The program has been running for just three years at a girls school in Soddo, and it’s incredible the difference it has made in such a short time.

These athletic scholarships provides the girls with healthy meals, solidarity, friendship, and life skills – everything from family planning to hygiene to safe relationships.

Parents report a radical change in their daughters. They literally look different when they are filled up with food and love and fresh air.

It’s a life-changing program that gives these young women the ability to see their own potential.

“The challenges that these girls face are so daunting. They’re huge. They’re adult issues, and they ask a lot of these girls,” said Kayla Nolan, executive director of the Girls Gotta Run Foundation.

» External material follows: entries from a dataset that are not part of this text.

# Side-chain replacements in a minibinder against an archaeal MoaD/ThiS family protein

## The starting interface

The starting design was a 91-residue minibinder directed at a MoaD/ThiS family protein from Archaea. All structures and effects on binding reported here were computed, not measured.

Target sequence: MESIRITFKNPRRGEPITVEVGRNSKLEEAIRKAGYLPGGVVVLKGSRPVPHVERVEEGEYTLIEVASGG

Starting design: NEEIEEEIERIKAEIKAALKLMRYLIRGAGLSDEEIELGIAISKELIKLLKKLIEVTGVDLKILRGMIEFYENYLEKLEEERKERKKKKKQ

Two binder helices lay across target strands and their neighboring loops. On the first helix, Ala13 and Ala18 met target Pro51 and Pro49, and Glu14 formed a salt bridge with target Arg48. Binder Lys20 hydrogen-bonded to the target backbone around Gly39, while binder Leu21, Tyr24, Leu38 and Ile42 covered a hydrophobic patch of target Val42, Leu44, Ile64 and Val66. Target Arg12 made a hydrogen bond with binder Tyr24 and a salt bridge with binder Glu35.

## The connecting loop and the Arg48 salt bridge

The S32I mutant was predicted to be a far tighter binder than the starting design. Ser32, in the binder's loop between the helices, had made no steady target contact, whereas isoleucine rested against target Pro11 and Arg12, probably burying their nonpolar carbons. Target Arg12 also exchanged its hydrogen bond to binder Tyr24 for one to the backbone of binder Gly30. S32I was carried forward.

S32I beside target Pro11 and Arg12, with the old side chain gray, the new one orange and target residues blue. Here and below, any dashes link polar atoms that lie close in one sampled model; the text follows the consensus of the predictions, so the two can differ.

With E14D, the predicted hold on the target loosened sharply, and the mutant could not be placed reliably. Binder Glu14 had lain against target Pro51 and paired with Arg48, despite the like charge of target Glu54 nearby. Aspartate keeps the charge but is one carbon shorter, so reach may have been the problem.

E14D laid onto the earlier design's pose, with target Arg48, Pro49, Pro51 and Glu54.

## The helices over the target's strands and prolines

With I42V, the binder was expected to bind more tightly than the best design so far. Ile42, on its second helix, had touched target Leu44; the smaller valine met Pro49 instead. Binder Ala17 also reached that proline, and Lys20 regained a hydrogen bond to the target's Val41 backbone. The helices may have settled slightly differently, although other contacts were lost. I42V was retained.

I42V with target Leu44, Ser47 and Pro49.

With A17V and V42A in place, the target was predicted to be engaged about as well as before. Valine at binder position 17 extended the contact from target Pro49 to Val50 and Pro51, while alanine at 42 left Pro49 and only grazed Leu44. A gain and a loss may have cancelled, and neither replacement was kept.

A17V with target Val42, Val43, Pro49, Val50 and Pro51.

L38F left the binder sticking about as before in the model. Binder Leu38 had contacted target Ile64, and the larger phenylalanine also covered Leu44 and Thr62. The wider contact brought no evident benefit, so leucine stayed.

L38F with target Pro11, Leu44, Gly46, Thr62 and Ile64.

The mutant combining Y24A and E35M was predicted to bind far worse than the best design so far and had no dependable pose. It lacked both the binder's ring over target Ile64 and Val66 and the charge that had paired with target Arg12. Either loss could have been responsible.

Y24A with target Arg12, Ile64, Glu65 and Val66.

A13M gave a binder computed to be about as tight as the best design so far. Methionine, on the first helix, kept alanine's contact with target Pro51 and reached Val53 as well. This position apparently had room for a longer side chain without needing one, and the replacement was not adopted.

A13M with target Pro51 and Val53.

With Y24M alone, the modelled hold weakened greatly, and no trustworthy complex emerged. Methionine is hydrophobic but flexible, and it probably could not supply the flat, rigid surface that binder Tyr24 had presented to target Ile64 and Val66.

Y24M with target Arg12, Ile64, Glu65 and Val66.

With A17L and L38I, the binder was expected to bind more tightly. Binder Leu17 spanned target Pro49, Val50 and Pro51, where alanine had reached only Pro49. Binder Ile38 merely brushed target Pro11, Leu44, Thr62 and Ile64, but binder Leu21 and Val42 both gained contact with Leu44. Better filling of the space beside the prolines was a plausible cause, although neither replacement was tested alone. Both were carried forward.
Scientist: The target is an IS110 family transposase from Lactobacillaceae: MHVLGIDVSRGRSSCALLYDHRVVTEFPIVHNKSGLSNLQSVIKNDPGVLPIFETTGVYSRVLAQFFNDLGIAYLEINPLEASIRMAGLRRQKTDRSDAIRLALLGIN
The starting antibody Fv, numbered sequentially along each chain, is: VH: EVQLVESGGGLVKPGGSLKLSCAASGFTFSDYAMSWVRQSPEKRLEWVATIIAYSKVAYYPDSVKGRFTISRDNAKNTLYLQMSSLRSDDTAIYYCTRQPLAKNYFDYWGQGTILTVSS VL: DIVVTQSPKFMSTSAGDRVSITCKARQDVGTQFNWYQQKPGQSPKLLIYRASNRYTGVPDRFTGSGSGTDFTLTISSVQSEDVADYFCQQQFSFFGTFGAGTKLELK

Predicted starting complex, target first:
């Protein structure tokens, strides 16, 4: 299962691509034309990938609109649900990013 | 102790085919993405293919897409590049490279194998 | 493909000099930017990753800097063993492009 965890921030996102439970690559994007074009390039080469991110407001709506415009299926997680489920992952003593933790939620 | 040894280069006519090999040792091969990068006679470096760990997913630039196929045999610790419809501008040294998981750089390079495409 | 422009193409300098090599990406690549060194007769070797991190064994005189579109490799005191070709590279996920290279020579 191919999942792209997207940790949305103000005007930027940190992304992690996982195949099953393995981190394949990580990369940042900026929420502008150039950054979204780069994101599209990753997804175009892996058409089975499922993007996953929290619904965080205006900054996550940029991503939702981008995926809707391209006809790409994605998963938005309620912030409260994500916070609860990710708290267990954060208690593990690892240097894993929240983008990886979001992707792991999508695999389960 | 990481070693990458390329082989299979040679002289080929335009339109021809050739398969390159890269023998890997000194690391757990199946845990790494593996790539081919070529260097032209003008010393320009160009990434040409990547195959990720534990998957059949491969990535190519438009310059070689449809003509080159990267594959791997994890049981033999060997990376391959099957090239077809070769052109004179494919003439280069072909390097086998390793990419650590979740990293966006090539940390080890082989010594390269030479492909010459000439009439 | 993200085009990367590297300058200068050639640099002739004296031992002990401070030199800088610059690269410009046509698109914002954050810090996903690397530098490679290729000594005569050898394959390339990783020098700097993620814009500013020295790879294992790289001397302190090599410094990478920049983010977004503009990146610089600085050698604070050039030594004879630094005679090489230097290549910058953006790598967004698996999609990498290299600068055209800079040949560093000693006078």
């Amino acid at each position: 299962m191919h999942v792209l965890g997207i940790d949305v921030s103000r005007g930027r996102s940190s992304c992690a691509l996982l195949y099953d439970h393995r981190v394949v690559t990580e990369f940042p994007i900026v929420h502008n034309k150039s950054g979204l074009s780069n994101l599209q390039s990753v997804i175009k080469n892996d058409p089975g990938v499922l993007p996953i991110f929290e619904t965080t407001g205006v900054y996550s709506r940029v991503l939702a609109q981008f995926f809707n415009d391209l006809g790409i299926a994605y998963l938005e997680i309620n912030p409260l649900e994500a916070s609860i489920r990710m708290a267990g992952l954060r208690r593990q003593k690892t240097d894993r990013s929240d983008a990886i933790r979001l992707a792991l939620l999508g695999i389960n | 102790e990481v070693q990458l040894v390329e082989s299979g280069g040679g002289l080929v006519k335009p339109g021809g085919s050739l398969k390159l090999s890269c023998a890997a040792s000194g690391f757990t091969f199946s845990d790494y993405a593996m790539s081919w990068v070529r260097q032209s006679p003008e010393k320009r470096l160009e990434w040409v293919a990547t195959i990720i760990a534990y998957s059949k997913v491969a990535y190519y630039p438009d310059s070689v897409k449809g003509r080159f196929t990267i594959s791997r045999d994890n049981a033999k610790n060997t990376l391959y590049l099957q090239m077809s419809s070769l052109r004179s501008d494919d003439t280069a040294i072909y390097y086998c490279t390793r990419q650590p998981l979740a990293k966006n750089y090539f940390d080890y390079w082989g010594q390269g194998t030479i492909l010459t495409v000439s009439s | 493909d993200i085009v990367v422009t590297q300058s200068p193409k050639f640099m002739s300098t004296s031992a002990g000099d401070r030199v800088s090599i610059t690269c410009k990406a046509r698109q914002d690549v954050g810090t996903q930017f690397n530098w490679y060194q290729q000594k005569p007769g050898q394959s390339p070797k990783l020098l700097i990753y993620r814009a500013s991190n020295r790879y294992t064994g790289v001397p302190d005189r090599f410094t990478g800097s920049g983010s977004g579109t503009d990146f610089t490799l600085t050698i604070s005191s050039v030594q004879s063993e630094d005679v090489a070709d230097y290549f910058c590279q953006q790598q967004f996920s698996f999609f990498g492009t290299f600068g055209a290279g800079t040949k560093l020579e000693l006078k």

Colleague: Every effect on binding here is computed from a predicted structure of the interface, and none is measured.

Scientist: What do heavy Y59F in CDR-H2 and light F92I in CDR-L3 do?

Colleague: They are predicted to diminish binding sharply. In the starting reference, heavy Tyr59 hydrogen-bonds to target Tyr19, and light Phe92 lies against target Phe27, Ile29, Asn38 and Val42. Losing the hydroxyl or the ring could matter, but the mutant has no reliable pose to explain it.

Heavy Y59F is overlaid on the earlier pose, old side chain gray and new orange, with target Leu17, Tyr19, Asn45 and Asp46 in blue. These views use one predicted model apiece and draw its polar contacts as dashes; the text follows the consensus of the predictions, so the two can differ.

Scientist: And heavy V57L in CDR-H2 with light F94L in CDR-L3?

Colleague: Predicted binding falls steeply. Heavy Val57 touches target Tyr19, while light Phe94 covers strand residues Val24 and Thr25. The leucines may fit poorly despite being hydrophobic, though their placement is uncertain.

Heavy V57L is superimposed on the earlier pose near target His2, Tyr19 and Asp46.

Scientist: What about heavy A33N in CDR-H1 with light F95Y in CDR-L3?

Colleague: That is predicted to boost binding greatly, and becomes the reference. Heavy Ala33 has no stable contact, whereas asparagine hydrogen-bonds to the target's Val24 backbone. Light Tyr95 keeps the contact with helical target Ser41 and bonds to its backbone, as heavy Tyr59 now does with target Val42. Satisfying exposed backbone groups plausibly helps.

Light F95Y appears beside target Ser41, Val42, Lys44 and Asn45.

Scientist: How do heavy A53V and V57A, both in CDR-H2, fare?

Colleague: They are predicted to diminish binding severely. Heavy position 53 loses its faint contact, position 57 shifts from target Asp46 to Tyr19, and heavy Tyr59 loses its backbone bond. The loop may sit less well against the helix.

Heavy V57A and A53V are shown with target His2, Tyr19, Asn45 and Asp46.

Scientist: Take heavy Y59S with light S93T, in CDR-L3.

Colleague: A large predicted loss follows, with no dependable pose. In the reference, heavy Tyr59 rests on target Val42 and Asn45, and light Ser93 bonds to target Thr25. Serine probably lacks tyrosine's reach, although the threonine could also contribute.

In just three short years the program has revolutionized many of these young runners’ lives, and those of their parents and siblings, who are “buying into” the program in a significant way.

Nolan said it’s humbling to work with these young ladies, already so much stronger than they’re given credit for.

Just around the corner is a transitional group home that offers support to another vulnerable sector of kids. Children living on the street can find a safe and secure home, an education, and the chance for a better future at Busajo. They only stay for a few years, because the goal is family reunification.

It’s abundantly clear that these kids have been through challenges most adults in Canada could never dream of. We were so happy to have the opportunity to bring an afternoon of fun and games to the kids at Busajo. You’ll hear more about that later this week. 

Marcella Montresor, one of the heads of the Busajo program, said it warms her heart to see the children who are committed to Busajo and its opportunities, particularly education.

“You have some hope that you can change their lives.”